(Record excerpts begins)
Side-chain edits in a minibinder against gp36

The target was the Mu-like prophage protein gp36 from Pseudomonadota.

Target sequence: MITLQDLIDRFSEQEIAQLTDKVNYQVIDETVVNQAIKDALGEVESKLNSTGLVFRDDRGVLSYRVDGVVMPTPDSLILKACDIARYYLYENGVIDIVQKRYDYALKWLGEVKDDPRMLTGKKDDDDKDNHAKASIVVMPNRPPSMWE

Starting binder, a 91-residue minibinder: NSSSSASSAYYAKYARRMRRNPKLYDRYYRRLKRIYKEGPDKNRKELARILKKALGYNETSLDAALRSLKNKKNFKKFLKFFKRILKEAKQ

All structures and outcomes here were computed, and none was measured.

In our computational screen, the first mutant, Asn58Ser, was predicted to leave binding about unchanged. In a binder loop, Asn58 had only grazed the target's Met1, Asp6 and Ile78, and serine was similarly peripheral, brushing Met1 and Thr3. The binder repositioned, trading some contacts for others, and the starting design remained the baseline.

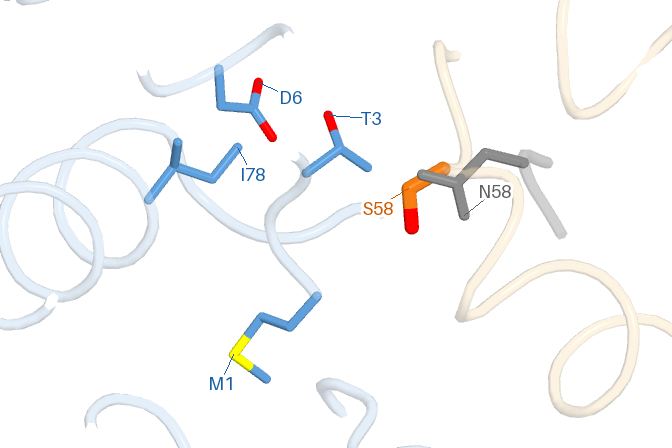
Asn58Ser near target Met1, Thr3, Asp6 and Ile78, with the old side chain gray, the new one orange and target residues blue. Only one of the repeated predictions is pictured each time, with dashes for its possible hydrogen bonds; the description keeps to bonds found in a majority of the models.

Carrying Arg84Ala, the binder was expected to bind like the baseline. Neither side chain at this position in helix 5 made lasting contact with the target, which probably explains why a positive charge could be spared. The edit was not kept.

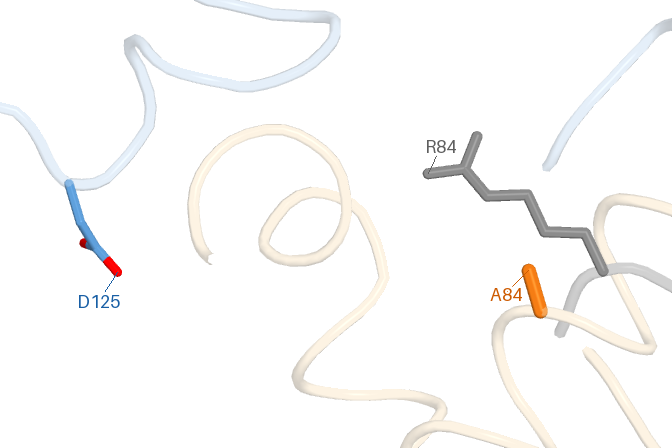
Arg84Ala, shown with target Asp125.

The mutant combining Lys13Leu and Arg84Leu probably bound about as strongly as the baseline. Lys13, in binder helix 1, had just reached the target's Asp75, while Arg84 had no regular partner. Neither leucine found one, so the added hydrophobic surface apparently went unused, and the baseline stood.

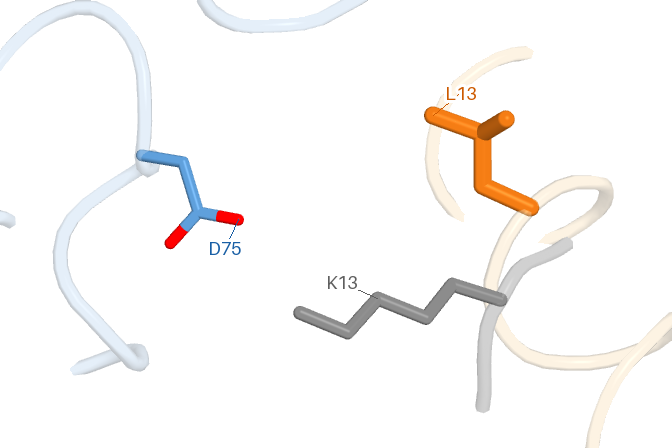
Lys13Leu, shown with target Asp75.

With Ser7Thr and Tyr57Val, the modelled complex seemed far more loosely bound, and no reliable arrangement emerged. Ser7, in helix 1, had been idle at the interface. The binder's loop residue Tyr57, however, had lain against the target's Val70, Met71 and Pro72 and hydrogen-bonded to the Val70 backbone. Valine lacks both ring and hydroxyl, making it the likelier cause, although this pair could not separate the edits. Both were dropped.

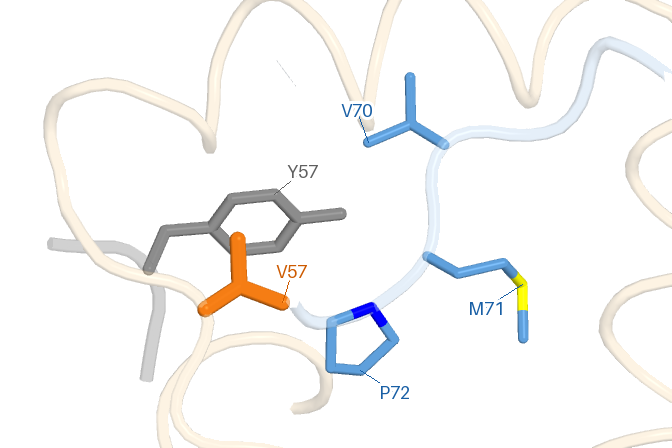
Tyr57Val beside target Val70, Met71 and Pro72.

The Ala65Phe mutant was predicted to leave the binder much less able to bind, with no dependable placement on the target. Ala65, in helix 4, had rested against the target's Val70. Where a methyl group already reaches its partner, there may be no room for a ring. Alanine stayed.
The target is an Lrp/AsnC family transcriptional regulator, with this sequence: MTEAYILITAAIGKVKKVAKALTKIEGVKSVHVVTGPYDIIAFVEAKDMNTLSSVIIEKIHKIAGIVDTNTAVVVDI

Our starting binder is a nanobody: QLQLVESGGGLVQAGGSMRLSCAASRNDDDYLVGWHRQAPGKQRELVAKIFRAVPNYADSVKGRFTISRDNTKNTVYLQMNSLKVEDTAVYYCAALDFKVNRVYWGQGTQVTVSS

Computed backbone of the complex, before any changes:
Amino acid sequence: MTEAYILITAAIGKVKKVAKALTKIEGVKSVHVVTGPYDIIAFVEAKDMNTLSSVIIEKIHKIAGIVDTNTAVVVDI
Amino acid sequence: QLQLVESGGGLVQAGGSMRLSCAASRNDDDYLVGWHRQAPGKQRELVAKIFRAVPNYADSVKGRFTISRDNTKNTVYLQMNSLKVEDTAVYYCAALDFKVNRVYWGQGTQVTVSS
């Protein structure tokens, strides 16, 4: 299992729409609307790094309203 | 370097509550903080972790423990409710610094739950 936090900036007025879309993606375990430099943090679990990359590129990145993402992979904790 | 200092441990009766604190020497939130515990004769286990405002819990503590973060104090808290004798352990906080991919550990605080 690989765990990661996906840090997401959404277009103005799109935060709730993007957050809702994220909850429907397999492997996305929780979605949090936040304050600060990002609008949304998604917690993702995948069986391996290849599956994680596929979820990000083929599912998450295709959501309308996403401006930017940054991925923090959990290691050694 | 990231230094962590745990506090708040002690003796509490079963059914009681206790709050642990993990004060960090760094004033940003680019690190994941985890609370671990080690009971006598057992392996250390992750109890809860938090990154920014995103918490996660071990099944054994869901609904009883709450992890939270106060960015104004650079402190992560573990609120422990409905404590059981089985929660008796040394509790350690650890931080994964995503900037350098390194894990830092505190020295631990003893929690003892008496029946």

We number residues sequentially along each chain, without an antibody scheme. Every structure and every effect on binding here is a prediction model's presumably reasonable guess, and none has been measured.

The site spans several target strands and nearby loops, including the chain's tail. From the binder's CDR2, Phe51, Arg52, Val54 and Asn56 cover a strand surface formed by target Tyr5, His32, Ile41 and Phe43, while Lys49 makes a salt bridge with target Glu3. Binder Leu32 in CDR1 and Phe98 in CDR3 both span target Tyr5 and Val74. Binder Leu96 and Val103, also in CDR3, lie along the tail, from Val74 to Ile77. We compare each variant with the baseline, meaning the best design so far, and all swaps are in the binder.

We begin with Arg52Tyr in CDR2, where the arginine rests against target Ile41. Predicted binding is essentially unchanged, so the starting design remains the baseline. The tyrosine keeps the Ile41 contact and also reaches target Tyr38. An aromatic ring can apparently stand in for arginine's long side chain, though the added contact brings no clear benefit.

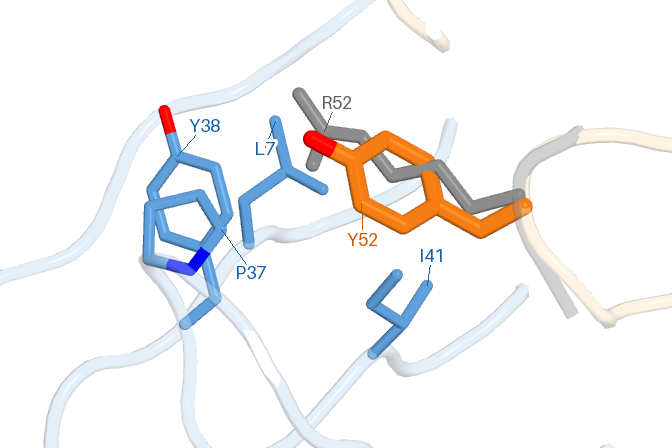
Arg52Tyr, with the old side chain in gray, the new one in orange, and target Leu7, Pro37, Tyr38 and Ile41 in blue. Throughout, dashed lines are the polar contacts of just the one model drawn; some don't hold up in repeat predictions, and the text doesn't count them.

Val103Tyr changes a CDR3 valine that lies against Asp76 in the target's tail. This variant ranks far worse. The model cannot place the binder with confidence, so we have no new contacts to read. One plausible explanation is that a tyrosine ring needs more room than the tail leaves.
(Record excerpts ends)
*What is expected*
The listing above must be printed again exactly, minus its pictures.

*Answer to this exercise*
Side-chain edits in a minibinder against gp36

The target was the Mu-like prophage protein gp36 from Pseudomonadota.

Target sequence: MITLQDLIDRFSEQEIAQLTDKVNYQVIDETVVNQAIKDALGEVESKLNSTGLVFRDDRGVLSYRVDGVVMPTPDSLILKACDIARYYLYENGVIDIVQKRYDYALKWLGEVKDDPRMLTGKKDDDDKDNHAKASIVVMPNRPPSMWE

Starting binder, a 91-residue minibinder: NSSSSASSAYYAKYARRMRRNPKLYDRYYRRLKRIYKEGPDKNRKELARILKKALGYNETSLDAALRSLKNKKNFKKFLKFFKRILKEAKQ

All structures and outcomes here were computed, and none was measured.

In our computational screen, the first mutant, Asn58Ser, was predicted to leave binding about unchanged. In a binder loop, Asn58 had only grazed the target's Met1, Asp6 and Ile78, and serine was similarly peripheral, brushing Met1 and Thr3. The binder repositioned, trading some contacts for others, and the starting design remained the baseline.

Asn58Ser near target Met1, Thr3, Asp6 and Ile78, with the old side chain gray, the new one orange and target residues blue. Only one of the repeated predictions is pictured each time, with dashes for its possible hydrogen bonds; the description keeps to bonds found in a majority of the models.

Carrying Arg84Ala, the binder was expected to bind like the baseline. Neither side chain at this position in helix 5 made lasting contact with the target, which probably explains why a positive charge could be spared. The edit was not kept.

Arg84Ala, shown with target Asp125.

The mutant combining Lys13Leu and Arg84Leu probably bound about as strongly as the baseline. Lys13, in binder helix 1, had just reached the target's Asp75, while Arg84 had no regular partner. Neither leucine found one, so the added hydrophobic surface apparently went unused, and the baseline stood.

Lys13Leu, shown with target Asp75.

With Ser7Thr and Tyr57Val, the modelled complex seemed far more loosely bound, and no reliable arrangement emerged. Ser7, in helix 1, had been idle at the interface. The binder's loop residue Tyr57, however, had lain against the target's Val70, Met71 and Pro72 and hydrogen-bonded to the Val70 backbone. Valine lacks both ring and hydroxyl, making it the likelier cause, although this pair could not separate the edits. Both were dropped.

Tyr57Val beside target Val70, Met71 and Pro72.

The Ala65Phe mutant was predicted to leave the binder much less able to bind, with no dependable placement on the target. Ala65, in helix 4, had rested against the target's Val70. Where a methyl group already reaches its partner, there may be no room for a ring. Alanine stayed.
The target is an Lrp/AsnC family transcriptional regulator, with this sequence: MTEAYILITAAIGKVKKVAKALTKIEGVKSVHVVTGPYDIIAFVEAKDMNTLSSVIIEKIHKIAGIVDTNTAVVVDI

Our starting binder is a nanobody: QLQLVESGGGLVQAGGSMRLSCAASRNDDDYLVGWHRQAPGKQRELVAKIFRAVPNYADSVKGRFTISRDNTKNTVYLQMNSLKVEDTAVYYCAALDFKVNRVYWGQGTQVTVSS

Computed backbone of the complex, before any changes:
Amino acid sequence: MTEAYILITAAIGKVKKVAKALTKIEGVKSVHVVTGPYDIIAFVEAKDMNTLSSVIIEKIHKIAGIVDTNTAVVVDI
Amino acid sequence: QLQLVESGGGLVQAGGSMRLSCAASRNDDDYLVGWHRQAPGKQRELVAKIFRAVPNYADSVKGRFTISRDNTKNTVYLQMNSLKVEDTAVYYCAALDFKVNRVYWGQGTQVTVSS
């Protein structure tokens, strides 16, 4: 299992729409609307790094309203 | 370097509550903080972790423990409710610094739950 936090900036007025879309993606375990430099943090679990990359590129990145993402992979904790 | 200092441990009766604190020497939130515990004769286990405002819990503590973060104090808290004798352990906080991919550990605080 690989765990990661996906840090997401959404277009103005799109935060709730993007957050809702994220909850429907397999492997996305929780979605949090936040304050600060990002609008949304998604917690993702995948069986391996290849599956994680596929979820990000083929599912998450295709959501309308996403401006930017940054991925923090959990290691050694 | 990231230094962590745990506090708040002690003796509490079963059914009681206790709050642990993990004060960090760094004033940003680019690190994941985890609370671990080690009971006598057992392996250390992750109890809860938090990154920014995103918490996660071990099944054994869901609904009883709450992890939270106060960015104004650079402190992560573990609120422990409905404590059981089985929660008796040394509790350690650890931080994964995503900037350098390194894990830092505190020295631990003893929690003892008496029946």

We number residues sequentially along each chain, without an antibody scheme. Every structure and every effect on binding here is a prediction model's presumably reasonable guess, and none has been measured.

The site spans several target strands and nearby loops, including the chain's tail. From the binder's CDR2, Phe51, Arg52, Val54 and Asn56 cover a strand surface formed by target Tyr5, His32, Ile41 and Phe43, while Lys49 makes a salt bridge with target Glu3. Binder Leu32 in CDR1 and Phe98 in CDR3 both span target Tyr5 and Val74. Binder Leu96 and Val103, also in CDR3, lie along the tail, from Val74 to Ile77. We compare each variant with the baseline, meaning the best design so far, and all swaps are in the binder.

We begin with Arg52Tyr in CDR2, where the arginine rests against target Ile41. Predicted binding is essentially unchanged, so the starting design remains the baseline. The tyrosine keeps the Ile41 contact and also reaches target Tyr38. An aromatic ring can apparently stand in for arginine's long side chain, though the added contact brings no clear benefit.

Arg52Tyr, with the old side chain in gray, the new one in orange, and target Leu7, Pro37, Tyr38 and Ile41 in blue. Throughout, dashed lines are the polar contacts of just the one model drawn; some don't hold up in repeat predictions, and the text doesn't count them.

Val103Tyr changes a CDR3 valine that lies against Asp76 in the target's tail. This variant ranks far worse. The model cannot place the binder with confidence, so we have no new contacts to read. One plausible explanation is that a tyrosine ring needs more room than the tail leaves.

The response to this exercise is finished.